Recently I have become aware of how much my attitude has changed again, and I can’t tell how much of this is just me alone, or if there is a collective push for women’s rights again from society at large. I know that for the first time I am confronting the world without the shelters of family or school, and that in your 20s, things that have always been deemed ‘feminist issues’ – like access to health facilities and birth control, or ideas about the kind of work you can get and how much you get paid to do it – start to matter in a new, shit-getting-real kind of way.

When I was a child, I thought I would grow up and become an adult, and go about being the adult I wanted to be, achieving whatever dreams I happened to dream. But when I stopped being a child, a girl, a teen, I became something else: A Woman. Which, apparently, means my way of being an adult, making decisions, or achieving dreams is supposed to be significantly different.

Sometimes, we get a label slapped on us that is completely out of our own control. I can’t help being seen as A Woman. But I do believe I can choose to call myself a feminist, and that that label can be inclusive and flexible enough to mean what I want it to mean. If there is one thing I have learned from spending days thinking about both Geri Halliwell and Kathleen Hanna, it’s that there is more than one way to be a feminist.

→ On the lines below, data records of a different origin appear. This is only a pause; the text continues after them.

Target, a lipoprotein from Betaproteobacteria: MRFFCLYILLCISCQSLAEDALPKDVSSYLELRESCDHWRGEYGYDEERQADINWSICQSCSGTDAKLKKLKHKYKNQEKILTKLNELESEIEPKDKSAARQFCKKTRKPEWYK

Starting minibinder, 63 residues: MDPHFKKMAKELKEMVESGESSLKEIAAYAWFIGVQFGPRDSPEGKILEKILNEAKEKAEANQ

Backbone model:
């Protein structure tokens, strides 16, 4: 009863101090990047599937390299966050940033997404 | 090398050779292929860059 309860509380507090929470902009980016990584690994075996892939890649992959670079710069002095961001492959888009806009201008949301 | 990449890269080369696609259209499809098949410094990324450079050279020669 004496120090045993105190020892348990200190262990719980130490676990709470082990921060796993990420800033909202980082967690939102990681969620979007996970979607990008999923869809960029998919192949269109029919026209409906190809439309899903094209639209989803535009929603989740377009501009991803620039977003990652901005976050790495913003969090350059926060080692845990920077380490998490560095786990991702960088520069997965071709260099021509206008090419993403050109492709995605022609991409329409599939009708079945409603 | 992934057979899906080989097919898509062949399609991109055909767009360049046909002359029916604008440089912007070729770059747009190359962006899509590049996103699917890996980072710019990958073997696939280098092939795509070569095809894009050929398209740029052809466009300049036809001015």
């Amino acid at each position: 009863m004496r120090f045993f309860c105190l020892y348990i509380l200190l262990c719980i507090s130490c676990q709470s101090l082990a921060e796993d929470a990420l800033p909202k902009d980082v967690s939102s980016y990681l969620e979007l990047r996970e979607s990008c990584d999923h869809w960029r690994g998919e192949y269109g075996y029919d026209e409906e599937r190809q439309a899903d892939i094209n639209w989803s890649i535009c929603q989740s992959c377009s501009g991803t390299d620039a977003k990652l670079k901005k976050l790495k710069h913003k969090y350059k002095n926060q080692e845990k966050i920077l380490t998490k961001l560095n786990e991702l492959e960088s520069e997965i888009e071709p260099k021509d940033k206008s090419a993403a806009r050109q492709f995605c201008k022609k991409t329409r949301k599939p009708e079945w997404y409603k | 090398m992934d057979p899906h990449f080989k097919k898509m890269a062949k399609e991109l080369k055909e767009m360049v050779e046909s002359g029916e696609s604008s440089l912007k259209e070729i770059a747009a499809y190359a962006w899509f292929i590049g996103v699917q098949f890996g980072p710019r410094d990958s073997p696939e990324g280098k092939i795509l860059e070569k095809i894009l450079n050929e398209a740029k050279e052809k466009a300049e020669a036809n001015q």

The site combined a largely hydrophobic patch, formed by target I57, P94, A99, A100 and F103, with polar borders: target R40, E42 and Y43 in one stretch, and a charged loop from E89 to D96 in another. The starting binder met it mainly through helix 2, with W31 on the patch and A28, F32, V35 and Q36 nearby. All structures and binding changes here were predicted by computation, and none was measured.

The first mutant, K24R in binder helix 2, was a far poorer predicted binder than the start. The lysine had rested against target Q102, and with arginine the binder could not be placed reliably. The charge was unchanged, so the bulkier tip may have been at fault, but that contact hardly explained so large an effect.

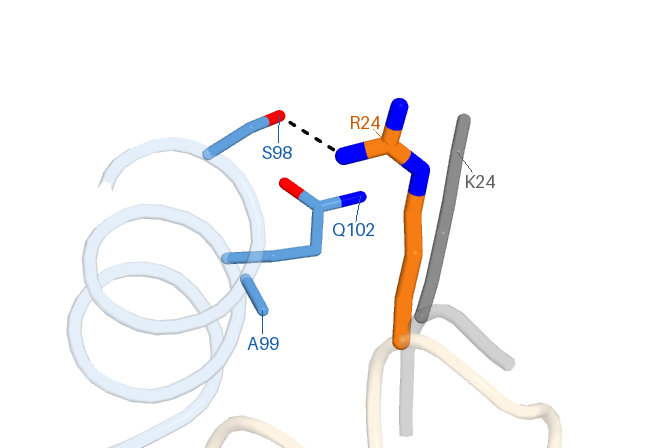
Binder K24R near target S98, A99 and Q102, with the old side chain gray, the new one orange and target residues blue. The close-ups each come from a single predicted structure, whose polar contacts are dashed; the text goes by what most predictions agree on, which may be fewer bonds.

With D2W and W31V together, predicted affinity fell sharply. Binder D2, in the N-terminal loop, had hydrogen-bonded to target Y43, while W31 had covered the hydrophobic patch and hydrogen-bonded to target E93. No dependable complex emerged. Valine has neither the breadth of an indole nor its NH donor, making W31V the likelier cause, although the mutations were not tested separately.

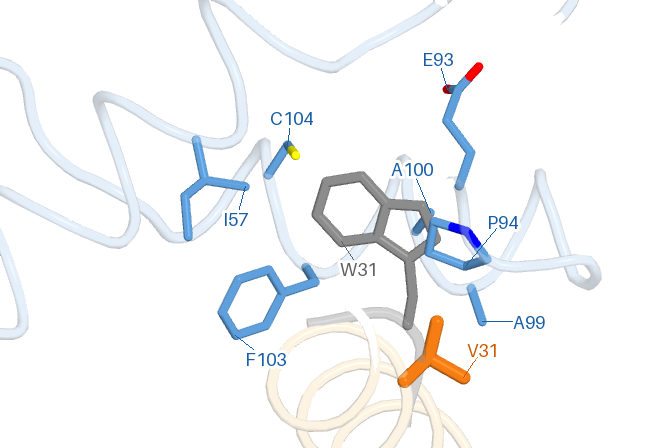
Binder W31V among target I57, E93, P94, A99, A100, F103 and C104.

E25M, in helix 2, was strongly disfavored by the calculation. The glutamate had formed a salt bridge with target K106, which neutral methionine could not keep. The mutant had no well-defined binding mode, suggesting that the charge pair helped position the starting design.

For a long time, I questioned calling myself a feminist because I thought it might preclude me from being other things. I was afraid that my allegiance would deny me other choices – that I’d be called a hypocrite if I wore make up or decided to marry a man one day or wanted to procreate. I was misguided into thinking that feminism came with a set of rules.

But of course, that is exactly what feminism is supposed to be fighting against, people being told by others what is expected of their bodies, their choices and behaviors. As stated in the 1991 Riot Grrrl manifesto, we need feminism “BECAUSE we are being divided by our labels and our philosophies and we need to accept and support each other as girls; acknowledging our different approaches to life and accepting all of them as valid”.

To reject a label which stands for what you believe in, purely because of that label, seems counterproductive and boring. I’m tired of hearing people almost apologising for believing in women’s rights and back-pedaling away from feminism. I’m tired of hearing the words, “I’m not a feminist but…” It’s much more interesting to start a conversation and say instead, “I’m a feminist and…” Ellen Page, one actress in Hollywood not afraid to call herself a feminist, put it succinctly in The Guardian this month, “How could it be any more obvious that we still live in a patriarchal world when feminism is a bad word?”

There is an argument that one can fight for women’s rights without adopting the feminist label, but the more I think about it I just can’t shake the idea I learned from my lady heroes of the ‘90s: that girl power is awesome. Without a feminist movement, it will be difficult to mobilise any real political change, especially when there is a war going on – the ‘war on women’ – so common in the media today that I’m surprised it doesn’t have its own hashtag.

As long as it exists, we will need feminism, and all kinds of feminists starting conversations on the front line.